***** Provided entries
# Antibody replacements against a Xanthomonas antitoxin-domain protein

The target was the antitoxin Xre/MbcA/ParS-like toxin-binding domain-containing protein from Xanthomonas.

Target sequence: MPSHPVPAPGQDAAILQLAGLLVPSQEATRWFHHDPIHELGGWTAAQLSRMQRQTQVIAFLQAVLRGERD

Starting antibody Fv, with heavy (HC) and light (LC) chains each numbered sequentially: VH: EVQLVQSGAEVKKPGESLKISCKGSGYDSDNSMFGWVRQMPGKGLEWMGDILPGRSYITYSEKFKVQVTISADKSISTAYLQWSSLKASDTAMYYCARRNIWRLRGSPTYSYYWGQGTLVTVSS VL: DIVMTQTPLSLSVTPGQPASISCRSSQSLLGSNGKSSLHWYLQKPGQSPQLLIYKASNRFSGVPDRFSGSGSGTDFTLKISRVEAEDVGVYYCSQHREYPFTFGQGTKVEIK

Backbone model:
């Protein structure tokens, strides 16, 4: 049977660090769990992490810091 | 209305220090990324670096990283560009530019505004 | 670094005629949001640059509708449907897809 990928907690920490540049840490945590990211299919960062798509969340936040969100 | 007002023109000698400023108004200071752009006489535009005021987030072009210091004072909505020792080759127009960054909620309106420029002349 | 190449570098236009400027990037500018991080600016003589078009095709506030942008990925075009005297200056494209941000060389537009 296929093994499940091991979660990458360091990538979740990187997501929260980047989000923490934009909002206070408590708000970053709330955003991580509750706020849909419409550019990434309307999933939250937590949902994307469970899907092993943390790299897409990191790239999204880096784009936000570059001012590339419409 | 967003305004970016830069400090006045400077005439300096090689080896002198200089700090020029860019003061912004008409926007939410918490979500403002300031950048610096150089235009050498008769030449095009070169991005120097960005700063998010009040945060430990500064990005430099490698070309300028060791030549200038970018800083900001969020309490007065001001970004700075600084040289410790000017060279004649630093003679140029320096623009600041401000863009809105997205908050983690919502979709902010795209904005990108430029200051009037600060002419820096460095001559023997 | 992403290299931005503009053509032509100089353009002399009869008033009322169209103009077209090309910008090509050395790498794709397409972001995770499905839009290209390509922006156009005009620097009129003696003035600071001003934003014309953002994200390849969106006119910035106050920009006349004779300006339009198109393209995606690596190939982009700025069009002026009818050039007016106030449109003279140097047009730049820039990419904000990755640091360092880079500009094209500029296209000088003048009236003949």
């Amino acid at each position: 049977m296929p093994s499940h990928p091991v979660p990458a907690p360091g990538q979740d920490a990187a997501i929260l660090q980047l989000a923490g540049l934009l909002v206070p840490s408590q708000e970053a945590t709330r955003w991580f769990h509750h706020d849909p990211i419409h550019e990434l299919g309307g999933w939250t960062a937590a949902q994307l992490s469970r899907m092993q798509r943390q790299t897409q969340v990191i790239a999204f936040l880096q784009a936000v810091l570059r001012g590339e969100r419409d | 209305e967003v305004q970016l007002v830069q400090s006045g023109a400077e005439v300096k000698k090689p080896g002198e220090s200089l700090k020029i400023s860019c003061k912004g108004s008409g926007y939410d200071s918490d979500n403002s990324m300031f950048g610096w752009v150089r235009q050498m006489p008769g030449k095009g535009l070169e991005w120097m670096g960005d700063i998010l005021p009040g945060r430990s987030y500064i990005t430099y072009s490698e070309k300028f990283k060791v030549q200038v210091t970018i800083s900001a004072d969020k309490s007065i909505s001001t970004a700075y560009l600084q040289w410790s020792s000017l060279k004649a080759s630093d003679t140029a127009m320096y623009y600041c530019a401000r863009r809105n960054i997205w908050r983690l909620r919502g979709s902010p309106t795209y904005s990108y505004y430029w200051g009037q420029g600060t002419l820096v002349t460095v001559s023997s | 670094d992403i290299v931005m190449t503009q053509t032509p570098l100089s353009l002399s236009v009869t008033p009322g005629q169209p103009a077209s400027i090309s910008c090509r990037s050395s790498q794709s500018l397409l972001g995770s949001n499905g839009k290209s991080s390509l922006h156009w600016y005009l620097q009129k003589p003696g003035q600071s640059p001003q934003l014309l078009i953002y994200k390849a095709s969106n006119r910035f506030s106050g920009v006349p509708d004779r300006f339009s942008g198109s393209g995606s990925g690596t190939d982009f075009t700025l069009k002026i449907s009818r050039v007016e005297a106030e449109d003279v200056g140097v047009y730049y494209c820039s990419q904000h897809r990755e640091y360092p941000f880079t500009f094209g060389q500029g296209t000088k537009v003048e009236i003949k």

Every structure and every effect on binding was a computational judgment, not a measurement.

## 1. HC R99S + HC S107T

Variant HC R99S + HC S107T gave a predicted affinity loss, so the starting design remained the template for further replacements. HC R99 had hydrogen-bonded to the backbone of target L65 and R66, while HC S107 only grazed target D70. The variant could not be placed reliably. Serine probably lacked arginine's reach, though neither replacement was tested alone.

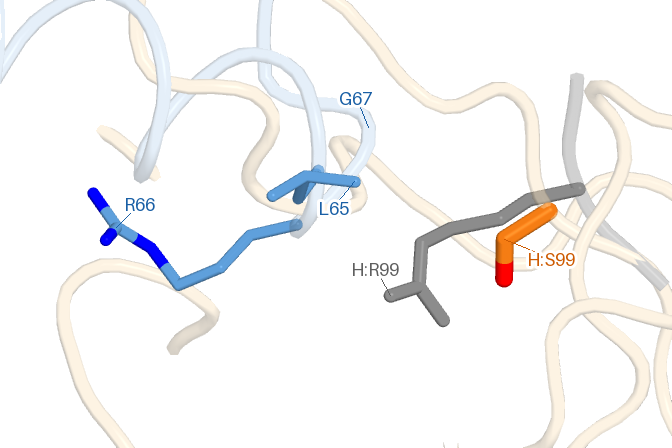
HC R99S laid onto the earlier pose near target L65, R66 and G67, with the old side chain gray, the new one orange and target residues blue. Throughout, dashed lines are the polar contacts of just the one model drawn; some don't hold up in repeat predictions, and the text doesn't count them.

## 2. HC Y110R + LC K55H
**********
Exercise prompt: The entire listing above, minus its pictures, should be copied out exactly.

Answer section:
# Antibody replacements against a Xanthomonas antitoxin-domain protein

The target was the antitoxin Xre/MbcA/ParS-like toxin-binding domain-containing protein from Xanthomonas.

Target sequence: MPSHPVPAPGQDAAILQLAGLLVPSQEATRWFHHDPIHELGGWTAAQLSRMQRQTQVIAFLQAVLRGERD

Starting antibody Fv, with heavy (HC) and light (LC) chains each numbered sequentially: VH: EVQLVQSGAEVKKPGESLKISCKGSGYDSDNSMFGWVRQMPGKGLEWMGDILPGRSYITYSEKFKVQVTISADKSISTAYLQWSSLKASDTAMYYCARRNIWRLRGSPTYSYYWGQGTLVTVSS VL: DIVMTQTPLSLSVTPGQPASISCRSSQSLLGSNGKSSLHWYLQKPGQSPQLLIYKASNRFSGVPDRFSGSGSGTDFTLKISRVEAEDVGVYYCSQHREYPFTFGQGTKVEIK

Backbone model:
């Protein structure tokens, strides 16, 4: 049977660090769990992490810091 | 209305220090990324670096990283560009530019505004 | 670094005629949001640059509708449907897809 990928907690920490540049840490945590990211299919960062798509969340936040969100 | 007002023109000698400023108004200071752009006489535009005021987030072009210091004072909505020792080759127009960054909620309106420029002349 | 190449570098236009400027990037500018991080600016003589078009095709506030942008990925075009005297200056494209941000060389537009 296929093994499940091991979660990458360091990538979740990187997501929260980047989000923490934009909002206070408590708000970053709330955003991580509750706020849909419409550019990434309307999933939250937590949902994307469970899907092993943390790299897409990191790239999204880096784009936000570059001012590339419409 | 967003305004970016830069400090006045400077005439300096090689080896002198200089700090020029860019003061912004008409926007939410918490979500403002300031950048610096150089235009050498008769030449095009070169991005120097960005700063998010009040945060430990500064990005430099490698070309300028060791030549200038970018800083900001969020309490007065001001970004700075600084040289410790000017060279004649630093003679140029320096623009600041401000863009809105997205908050983690919502979709902010795209904005990108430029200051009037600060002419820096460095001559023997 | 992403290299931005503009053509032509100089353009002399009869008033009322169209103009077209090309910008090509050395790498794709397409972001995770499905839009290209390509922006156009005009620097009129003696003035600071001003934003014309953002994200390849969106006119910035106050920009006349004779300006339009198109393209995606690596190939982009700025069009002026009818050039007016106030449109003279140097047009730049820039990419904000990755640091360092880079500009094209500029296209000088003048009236003949």
């Amino acid at each position: 049977m296929p093994s499940h990928p091991v979660p990458a907690p360091g990538q979740d920490a990187a997501i929260l660090q980047l989000a923490g540049l934009l909002v206070p840490s408590q708000e970053a945590t709330r955003w991580f769990h509750h706020d849909p990211i419409h550019e990434l299919g309307g999933w939250t960062a937590a949902q994307l992490s469970r899907m092993q798509r943390q790299t897409q969340v990191i790239a999204f936040l880096q784009a936000v810091l570059r001012g590339e969100r419409d | 209305e967003v305004q970016l007002v830069q400090s006045g023109a400077e005439v300096k000698k090689p080896g002198e220090s200089l700090k020029i400023s860019c003061k912004g108004s008409g926007y939410d200071s918490d979500n403002s990324m300031f950048g610096w752009v150089r235009q050498m006489p008769g030449k095009g535009l070169e991005w120097m670096g960005d700063i998010l005021p009040g945060r430990s987030y500064i990005t430099y072009s490698e070309k300028f990283k060791v030549q200038v210091t970018i800083s900001a004072d969020k309490s007065i909505s001001t970004a700075y560009l600084q040289w410790s020792s000017l060279k004649a080759s630093d003679t140029a127009m320096y623009y600041c530019a401000r863009r809105n960054i997205w908050r983690l909620r919502g979709s902010p309106t795209y904005s990108y505004y430029w200051g009037q420029g600060t002419l820096v002349t460095v001559s023997s | 670094d992403i290299v931005m190449t503009q053509t032509p570098l100089s353009l002399s236009v009869t008033p009322g005629q169209p103009a077209s400027i090309s910008c090509r990037s050395s790498q794709s500018l397409l972001g995770s949001n499905g839009k290209s991080s390509l922006h156009w600016y005009l620097q009129k003589p003696g003035q600071s640059p001003q934003l014309l078009i953002y994200k390849a095709s969106n006119r910035f506030s106050g920009v006349p509708d004779r300006f339009s942008g198109s393209g995606s990925g690596t190939d982009f075009t700025l069009k002026i449907s009818r050039v007016e005297a106030e449109d003279v200056g140097v047009y730049y494209c820039s990419q904000h897809r990755e640091y360092p941000f880079t500009f094209g060389q500029g296209t000088k537009v003048e009236i003949k």

Every structure and every effect on binding was a computational judgment, not a measurement.

## 1. HC R99S + HC S107T

Variant HC R99S + HC S107T gave a predicted affinity loss, so the starting design remained the template for further replacements. HC R99 had hydrogen-bonded to the backbone of target L65 and R66, while HC S107 only grazed target D70. The variant could not be placed reliably. Serine probably lacked arginine's reach, though neither replacement was tested alone.

HC R99S laid onto the earlier pose near target L65, R66 and G67, with the old side chain gray, the new one orange and target residues blue. Throughout, dashed lines are the polar contacts of just the one model drawn; some don't hold up in repeat predictions, and the text doesn't count them.

## 2. HC Y110R + LC K55H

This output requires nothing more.